「改悪」 現場から問う 介護保険利用料の2割化 負担増は生活の質に影響 すでにサービス見直す人も
「一定の収入」がある人を対象に、八月から介護保険サービスの自己負担額が二割負担になりました。利用抑制などの影響は出ているのでしょうか。(土屋結記者)
今年八月から、合計所得金額※が一六〇万円以上の人は介護サービスの自己負担額が二割に値上げされました。単身で年金収入のみの場合だと年収二八〇万円以上が対象で、これは六五歳以上の上位二〇%に該当する水準とみられます。
※収入から公的年金等控除や給与所得控除、必要経費を控除した後で、基礎控除や人的控除等の控除をする前の所得金額。
■サービス見直しの実態
首都圏でケアマネジャーとして働くAさんが状況を寄せてくれました。担当の利用者三八人のうち、二割負担になったのは四人。うち二人がサービス内容を変更しました。
▼Bさん=通所、訪問系サービス、福祉用具を利用。七月の自己負担は二万二〇〇〇円。負担をなるべく抑えるため、介護ベッドのレンタルを止め、自費でベッドを購入。
▼Cさん=通所、訪問系サービス、福祉用具を利用。二割負担になると負担は月額約七万円になるため、福祉用具利用の見直しとヘルパーの回数を減らすことに。主たる介護者の家族は製造業でノルマに追われる仕事と介護の両立に苦労している。また体調も不安で、このサービスで生活を続けるのは困難と思われ、必要に応じて見直していくことに。
デイサービスや訪問看護といった「顔が見えるサービス」よりも、福祉用具のレンタルを見直す傾向です。自費で購入するほか、「無くても何とか生活できる。もう使わない」と言い出す利用者もいます。

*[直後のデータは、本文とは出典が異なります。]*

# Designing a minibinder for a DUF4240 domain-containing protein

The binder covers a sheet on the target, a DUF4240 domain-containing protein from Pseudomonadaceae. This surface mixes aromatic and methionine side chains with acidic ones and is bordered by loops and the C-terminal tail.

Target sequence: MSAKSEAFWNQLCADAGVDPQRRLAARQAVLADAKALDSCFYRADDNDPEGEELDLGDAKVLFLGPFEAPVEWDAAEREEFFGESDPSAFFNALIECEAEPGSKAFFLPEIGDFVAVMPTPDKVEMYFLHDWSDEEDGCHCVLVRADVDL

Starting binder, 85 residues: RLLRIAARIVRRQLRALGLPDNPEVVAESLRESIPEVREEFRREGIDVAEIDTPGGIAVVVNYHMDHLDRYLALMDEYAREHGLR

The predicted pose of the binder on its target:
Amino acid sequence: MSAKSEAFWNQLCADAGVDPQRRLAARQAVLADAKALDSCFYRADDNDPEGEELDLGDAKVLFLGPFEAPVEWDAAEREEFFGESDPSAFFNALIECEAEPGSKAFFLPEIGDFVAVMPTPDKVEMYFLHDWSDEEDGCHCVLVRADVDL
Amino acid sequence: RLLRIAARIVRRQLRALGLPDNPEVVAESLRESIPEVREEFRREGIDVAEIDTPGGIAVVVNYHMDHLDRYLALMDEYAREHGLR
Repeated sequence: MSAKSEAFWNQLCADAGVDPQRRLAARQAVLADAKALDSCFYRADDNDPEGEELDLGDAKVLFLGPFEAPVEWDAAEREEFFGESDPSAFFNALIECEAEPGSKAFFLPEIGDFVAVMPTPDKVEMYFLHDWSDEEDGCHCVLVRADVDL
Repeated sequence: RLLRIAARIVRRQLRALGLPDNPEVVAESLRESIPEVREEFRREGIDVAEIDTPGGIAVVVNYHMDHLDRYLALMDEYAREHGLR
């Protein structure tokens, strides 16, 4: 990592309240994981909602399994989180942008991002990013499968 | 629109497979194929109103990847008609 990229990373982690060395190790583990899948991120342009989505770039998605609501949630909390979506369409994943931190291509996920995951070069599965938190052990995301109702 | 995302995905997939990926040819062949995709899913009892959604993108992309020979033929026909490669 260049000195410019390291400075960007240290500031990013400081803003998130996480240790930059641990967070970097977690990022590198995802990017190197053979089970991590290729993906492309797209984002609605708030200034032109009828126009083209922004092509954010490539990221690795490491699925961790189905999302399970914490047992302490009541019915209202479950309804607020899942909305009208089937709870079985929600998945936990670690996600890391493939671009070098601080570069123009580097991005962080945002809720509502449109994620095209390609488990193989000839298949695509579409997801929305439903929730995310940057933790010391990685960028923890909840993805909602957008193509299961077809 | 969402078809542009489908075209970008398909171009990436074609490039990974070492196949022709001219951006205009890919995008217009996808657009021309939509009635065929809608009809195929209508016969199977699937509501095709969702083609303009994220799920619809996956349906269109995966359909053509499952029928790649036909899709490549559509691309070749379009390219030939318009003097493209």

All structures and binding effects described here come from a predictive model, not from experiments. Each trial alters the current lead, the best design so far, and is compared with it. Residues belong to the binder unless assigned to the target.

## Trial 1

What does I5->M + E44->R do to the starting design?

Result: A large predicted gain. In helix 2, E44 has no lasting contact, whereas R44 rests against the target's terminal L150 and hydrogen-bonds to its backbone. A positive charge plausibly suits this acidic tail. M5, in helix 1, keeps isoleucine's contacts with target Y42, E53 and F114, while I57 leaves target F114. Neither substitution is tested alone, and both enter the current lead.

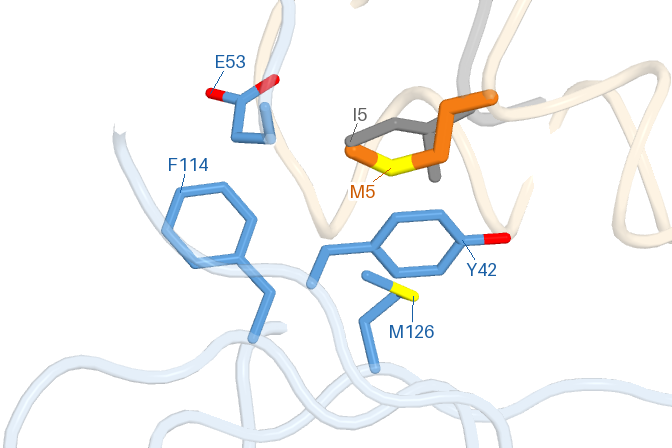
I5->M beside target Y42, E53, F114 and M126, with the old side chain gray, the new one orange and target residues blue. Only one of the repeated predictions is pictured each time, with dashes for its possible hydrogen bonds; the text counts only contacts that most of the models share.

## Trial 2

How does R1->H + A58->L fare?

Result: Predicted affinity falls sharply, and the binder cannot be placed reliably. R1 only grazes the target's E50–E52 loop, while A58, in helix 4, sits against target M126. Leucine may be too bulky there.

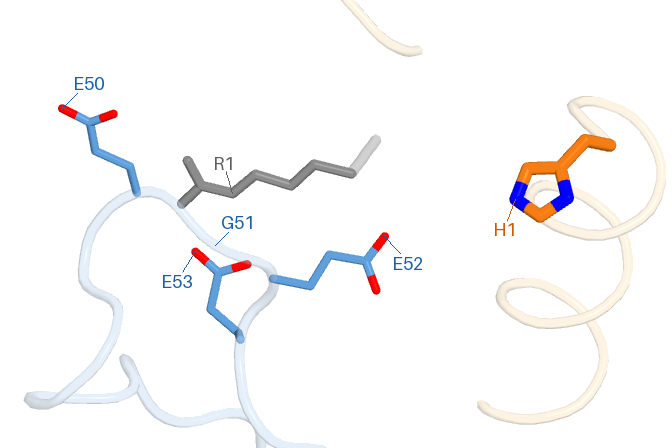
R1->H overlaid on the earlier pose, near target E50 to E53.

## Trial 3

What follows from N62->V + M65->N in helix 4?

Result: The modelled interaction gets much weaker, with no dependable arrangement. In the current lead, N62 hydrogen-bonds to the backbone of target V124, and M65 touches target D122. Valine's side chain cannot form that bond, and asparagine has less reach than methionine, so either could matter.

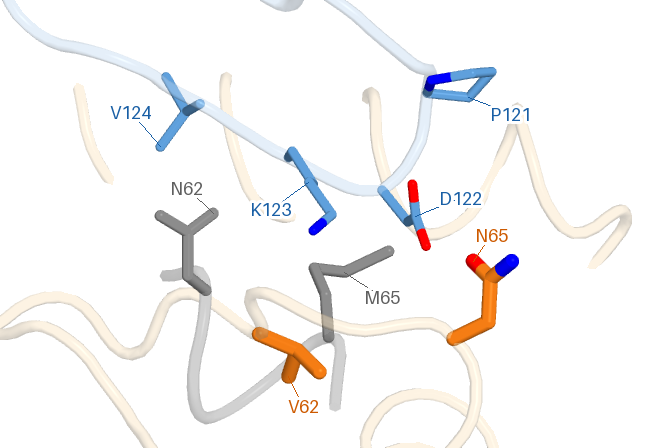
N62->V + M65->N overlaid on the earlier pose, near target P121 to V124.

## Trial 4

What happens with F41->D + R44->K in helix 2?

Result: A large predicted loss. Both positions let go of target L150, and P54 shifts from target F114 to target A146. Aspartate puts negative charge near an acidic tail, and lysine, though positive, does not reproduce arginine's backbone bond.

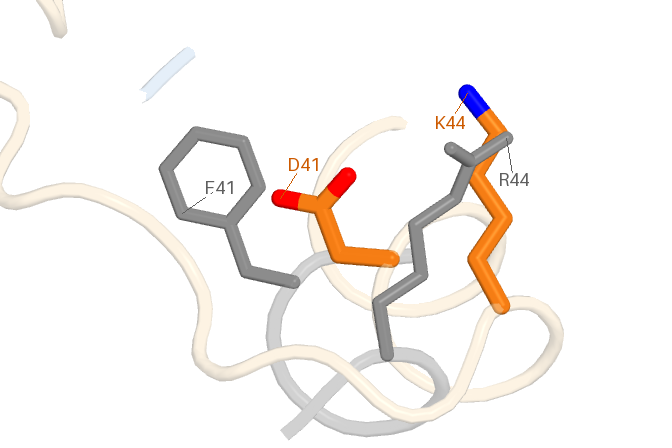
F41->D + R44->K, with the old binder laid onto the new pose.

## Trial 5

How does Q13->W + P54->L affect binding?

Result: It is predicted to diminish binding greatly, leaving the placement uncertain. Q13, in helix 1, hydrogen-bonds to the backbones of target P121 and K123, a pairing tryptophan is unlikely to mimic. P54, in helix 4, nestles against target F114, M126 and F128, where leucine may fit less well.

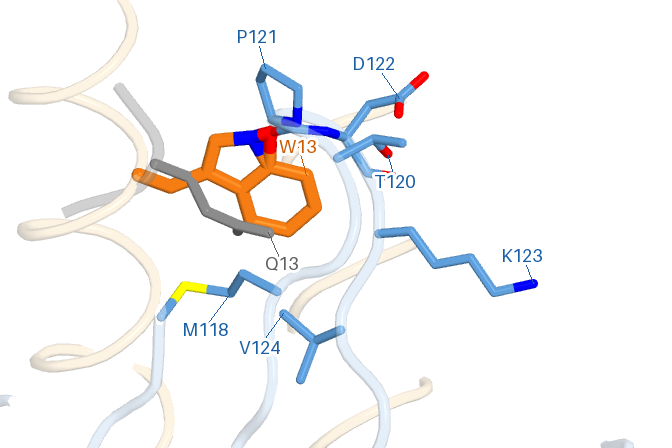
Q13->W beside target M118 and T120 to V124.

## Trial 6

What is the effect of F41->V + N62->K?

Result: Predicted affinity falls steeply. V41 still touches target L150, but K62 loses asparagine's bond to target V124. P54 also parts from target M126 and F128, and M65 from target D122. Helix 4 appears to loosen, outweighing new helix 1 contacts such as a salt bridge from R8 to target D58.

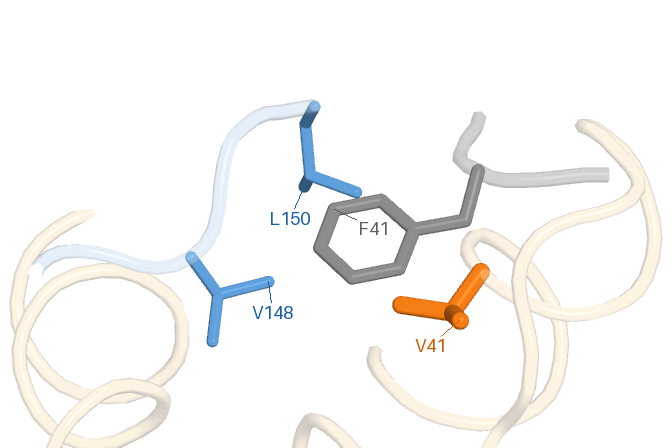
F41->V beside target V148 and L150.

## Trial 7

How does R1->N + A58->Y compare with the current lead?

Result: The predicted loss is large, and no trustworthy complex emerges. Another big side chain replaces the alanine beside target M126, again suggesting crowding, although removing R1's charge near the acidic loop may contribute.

「二割負担が始まってからまだ時間が経っていないので、大きな影響が出てくるのはこれからでしょう。情報を集め、注視しておくことが必要です」とAさんは懸念します。
■使える制度はあるか―
二割負担の打撃を回避する手立てはないのでしょうか。Aさんは「高額介護サービス費」という制度の活用をすすめています。月の負担が一定額以上になると償還払いされる仕組みです。二割負担の人は、自己負担額が月額四万四〇〇〇円を超えると利用できますが、償還払い以外に方法がなく、利用者は一時的に費用負担しなければなりません。
二割負担になった四人全員がこの制度を知りませんでした。保険者側が十分に周知していないのが実態です。他にも「高額療養費・高額介護合算療養費制度」があります。「私たちが制度を熟知することで、利用者が必要なサービスを削らざるをえない事態を少しは防げます」とAさん。
障害者施策や税金関係など、ケアマネジャーの基礎資格によっては、一人では対応しきれないことが多々あります。全国各地の事例を共有し、法人や全国レベルで対処していくことも必要でしょう。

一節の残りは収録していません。